Copy exactly the stretch of data below from the line with "## CDR2, CDR3 and the flanks of the site" through the line with "Trial 7 joined", including both of those lines.

# Dataset entries

▼▼▼

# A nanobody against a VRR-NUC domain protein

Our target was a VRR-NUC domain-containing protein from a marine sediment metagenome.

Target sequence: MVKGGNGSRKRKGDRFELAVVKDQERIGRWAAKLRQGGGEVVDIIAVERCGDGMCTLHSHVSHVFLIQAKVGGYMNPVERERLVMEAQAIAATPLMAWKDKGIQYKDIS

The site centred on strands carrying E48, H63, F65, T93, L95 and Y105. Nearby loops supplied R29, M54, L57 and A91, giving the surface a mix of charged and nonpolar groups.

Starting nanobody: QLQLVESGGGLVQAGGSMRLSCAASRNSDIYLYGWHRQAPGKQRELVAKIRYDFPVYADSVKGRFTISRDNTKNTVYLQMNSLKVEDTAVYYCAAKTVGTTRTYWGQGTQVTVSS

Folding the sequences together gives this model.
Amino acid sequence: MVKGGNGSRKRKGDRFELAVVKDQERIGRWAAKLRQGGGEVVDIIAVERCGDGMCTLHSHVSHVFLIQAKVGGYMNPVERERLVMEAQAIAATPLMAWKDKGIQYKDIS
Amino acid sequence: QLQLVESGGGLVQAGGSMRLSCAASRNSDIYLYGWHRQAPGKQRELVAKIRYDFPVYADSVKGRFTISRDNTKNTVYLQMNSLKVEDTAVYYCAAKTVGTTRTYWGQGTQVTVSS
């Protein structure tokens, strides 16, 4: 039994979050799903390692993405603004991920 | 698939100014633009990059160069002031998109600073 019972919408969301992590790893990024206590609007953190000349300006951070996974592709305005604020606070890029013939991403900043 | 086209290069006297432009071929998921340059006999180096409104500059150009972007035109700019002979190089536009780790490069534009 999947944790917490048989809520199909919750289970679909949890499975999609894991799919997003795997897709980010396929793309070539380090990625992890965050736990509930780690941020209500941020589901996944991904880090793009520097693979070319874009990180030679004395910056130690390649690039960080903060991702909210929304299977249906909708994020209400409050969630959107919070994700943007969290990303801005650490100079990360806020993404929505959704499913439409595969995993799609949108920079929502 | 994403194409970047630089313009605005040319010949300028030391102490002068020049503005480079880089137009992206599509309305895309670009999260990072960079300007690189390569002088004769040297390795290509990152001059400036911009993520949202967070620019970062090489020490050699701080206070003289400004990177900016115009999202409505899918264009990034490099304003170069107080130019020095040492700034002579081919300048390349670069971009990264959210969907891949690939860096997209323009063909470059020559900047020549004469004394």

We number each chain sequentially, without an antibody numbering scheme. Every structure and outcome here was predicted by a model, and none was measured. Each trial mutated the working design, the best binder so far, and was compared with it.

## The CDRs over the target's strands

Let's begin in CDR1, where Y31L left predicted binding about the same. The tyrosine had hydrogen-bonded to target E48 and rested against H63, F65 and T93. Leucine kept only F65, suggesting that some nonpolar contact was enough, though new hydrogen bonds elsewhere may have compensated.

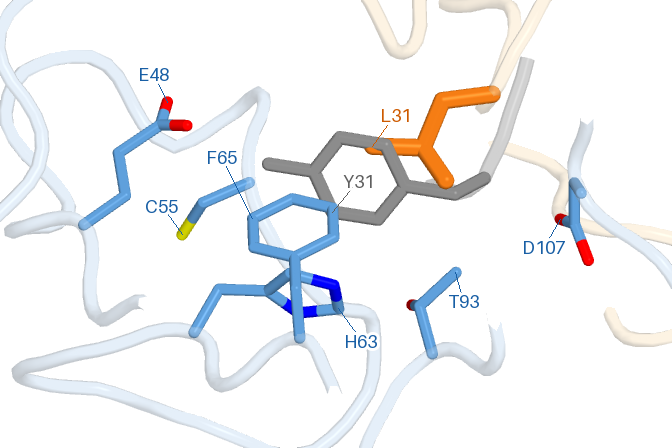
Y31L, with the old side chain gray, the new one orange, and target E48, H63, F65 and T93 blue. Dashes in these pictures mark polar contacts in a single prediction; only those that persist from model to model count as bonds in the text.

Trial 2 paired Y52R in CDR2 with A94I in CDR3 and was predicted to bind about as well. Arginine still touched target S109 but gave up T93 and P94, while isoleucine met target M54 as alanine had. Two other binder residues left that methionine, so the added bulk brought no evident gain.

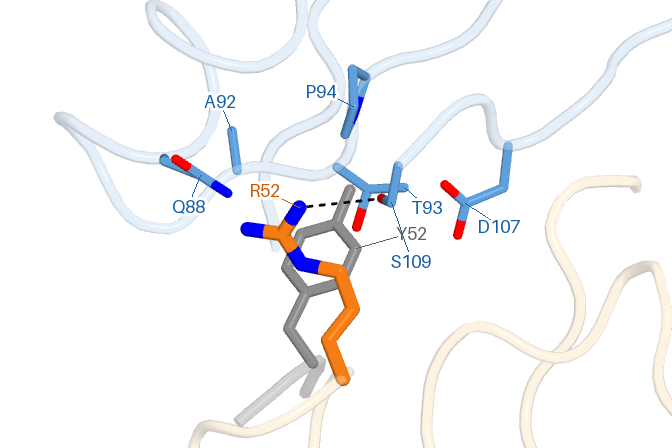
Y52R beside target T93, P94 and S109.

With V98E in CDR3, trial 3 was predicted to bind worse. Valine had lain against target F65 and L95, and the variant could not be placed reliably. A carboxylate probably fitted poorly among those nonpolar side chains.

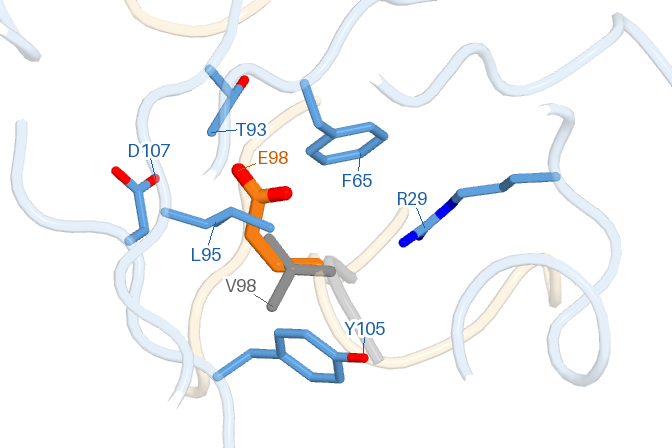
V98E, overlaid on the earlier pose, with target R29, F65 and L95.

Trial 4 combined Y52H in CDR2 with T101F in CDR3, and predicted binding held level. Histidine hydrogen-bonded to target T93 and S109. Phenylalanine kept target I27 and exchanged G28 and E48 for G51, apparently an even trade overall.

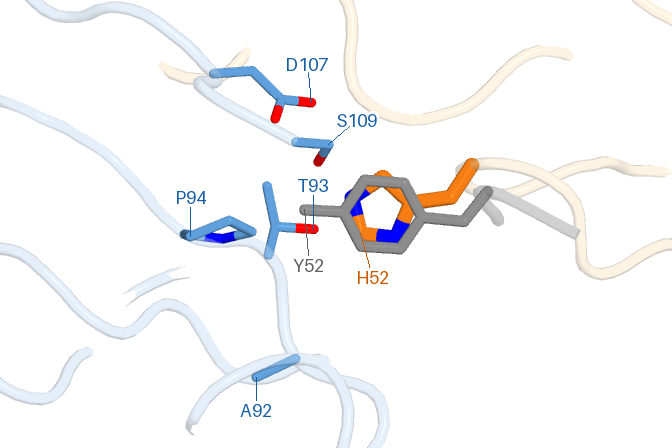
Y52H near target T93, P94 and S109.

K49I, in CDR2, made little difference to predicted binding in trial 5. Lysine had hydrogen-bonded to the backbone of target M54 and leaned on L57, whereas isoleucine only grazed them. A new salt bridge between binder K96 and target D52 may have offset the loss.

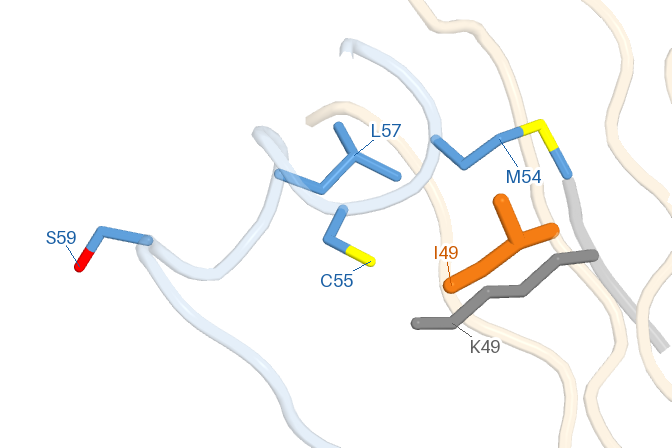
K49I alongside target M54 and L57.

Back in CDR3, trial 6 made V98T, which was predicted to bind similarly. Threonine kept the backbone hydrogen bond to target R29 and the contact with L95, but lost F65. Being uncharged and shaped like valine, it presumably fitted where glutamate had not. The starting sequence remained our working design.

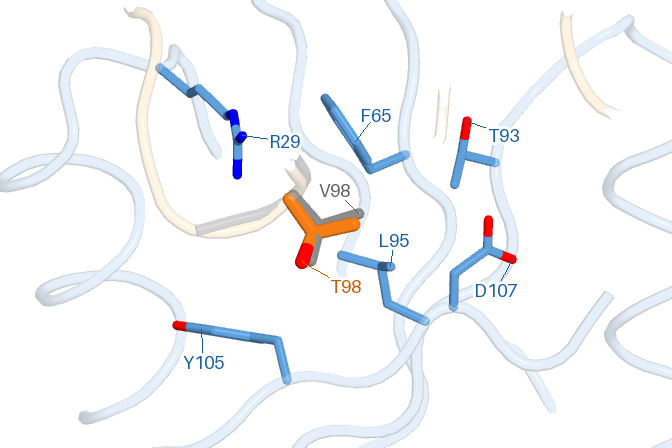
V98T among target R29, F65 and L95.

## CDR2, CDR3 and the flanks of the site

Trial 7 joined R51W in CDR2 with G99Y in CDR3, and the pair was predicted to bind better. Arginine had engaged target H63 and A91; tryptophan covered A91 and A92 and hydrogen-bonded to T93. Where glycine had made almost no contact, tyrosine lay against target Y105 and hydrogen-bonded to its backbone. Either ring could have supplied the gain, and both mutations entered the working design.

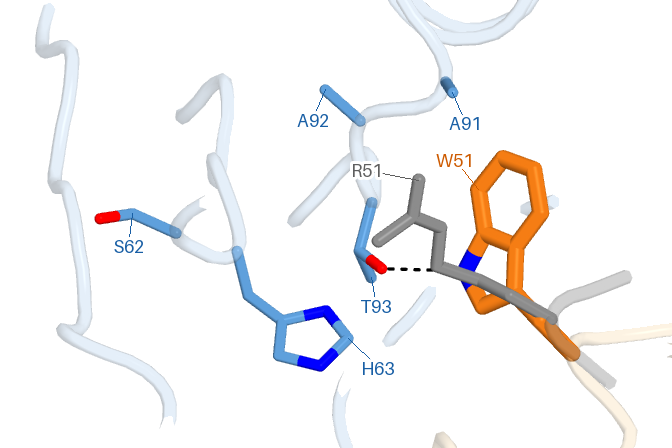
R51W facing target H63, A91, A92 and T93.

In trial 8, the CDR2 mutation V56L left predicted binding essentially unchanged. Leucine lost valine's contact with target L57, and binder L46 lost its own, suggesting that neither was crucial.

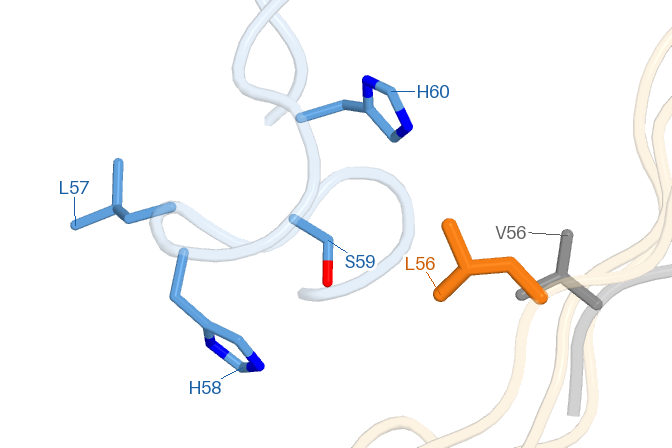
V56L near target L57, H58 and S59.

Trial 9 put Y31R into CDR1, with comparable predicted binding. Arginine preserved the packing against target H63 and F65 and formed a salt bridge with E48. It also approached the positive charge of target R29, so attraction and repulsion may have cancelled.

▲▲▲
▼▼▼

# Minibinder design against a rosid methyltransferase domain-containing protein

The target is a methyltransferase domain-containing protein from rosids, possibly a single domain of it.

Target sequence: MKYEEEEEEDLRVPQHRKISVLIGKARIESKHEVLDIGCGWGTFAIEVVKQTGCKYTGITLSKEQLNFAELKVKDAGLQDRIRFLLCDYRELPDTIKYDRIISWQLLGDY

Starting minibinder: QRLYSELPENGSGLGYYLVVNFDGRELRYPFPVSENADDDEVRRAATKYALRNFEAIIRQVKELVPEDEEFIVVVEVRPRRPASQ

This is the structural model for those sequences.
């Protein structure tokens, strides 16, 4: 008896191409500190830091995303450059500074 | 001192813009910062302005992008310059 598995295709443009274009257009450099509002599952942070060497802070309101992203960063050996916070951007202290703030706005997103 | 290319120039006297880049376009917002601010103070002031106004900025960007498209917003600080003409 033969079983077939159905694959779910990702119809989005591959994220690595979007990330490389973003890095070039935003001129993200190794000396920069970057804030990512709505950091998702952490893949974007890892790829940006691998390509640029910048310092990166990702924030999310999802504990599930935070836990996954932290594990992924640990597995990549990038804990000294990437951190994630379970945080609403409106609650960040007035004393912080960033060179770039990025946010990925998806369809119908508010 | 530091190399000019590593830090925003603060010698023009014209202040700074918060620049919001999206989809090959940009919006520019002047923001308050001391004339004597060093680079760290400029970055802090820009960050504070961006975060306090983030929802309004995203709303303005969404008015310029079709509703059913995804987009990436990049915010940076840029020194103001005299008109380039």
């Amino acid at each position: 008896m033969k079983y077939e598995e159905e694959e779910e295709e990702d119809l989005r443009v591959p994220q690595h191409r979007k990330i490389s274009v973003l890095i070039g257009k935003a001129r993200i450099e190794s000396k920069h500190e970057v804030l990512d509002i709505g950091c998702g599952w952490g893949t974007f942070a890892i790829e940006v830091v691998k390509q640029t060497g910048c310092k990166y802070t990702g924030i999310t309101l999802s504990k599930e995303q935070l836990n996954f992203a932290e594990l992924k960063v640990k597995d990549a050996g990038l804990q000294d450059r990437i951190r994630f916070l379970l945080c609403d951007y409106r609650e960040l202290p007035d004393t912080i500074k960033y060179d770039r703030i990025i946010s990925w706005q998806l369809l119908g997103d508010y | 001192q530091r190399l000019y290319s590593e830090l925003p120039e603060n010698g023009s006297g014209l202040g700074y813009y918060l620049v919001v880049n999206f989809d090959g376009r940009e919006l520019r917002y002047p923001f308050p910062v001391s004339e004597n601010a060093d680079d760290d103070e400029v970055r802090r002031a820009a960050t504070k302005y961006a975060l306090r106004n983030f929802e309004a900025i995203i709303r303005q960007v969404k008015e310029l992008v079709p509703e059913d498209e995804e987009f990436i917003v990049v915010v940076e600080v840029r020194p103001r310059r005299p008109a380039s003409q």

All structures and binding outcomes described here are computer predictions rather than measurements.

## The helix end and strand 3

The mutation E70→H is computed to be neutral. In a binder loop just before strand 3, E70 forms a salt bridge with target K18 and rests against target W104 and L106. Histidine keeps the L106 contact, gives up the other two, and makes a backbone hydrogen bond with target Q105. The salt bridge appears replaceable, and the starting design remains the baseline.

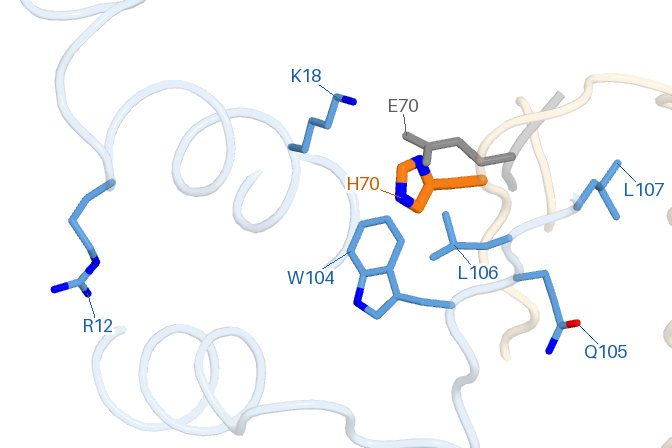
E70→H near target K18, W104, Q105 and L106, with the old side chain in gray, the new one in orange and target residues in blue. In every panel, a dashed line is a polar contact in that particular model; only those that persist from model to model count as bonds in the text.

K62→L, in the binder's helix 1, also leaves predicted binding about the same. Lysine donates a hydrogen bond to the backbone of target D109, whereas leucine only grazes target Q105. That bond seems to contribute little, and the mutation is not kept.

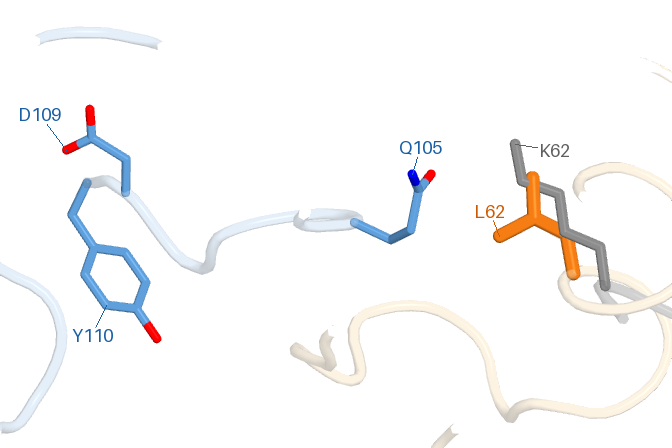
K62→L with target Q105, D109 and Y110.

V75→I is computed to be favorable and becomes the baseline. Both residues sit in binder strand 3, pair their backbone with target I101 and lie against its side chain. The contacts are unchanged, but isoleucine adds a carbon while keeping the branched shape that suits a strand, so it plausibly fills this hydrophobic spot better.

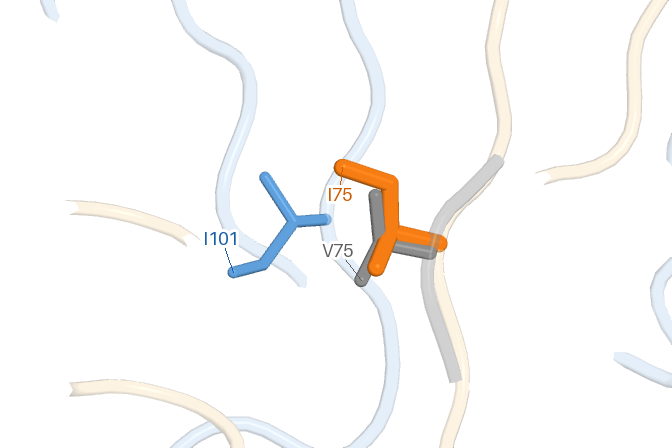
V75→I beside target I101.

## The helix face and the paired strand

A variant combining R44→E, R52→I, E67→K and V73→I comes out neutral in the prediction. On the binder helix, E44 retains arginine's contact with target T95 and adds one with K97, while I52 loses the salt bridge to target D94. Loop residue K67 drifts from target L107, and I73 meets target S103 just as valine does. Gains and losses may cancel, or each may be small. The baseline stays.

▲▲▲

# Answer space
## CDR2, CDR3 and the flanks of the site

Trial 7 joined R51W in CDR2 with G99Y in CDR3, and the pair was predicted to bind better. Arginine had engaged target H63 and A91; tryptophan covered A91 and A92 and hydrogen-bonded to T93. Where glycine had made almost no contact, tyrosine lay against target Y105 and hydrogen-bonded to its backbone. Either ring could have supplied the gain, and both mutations entered the working design.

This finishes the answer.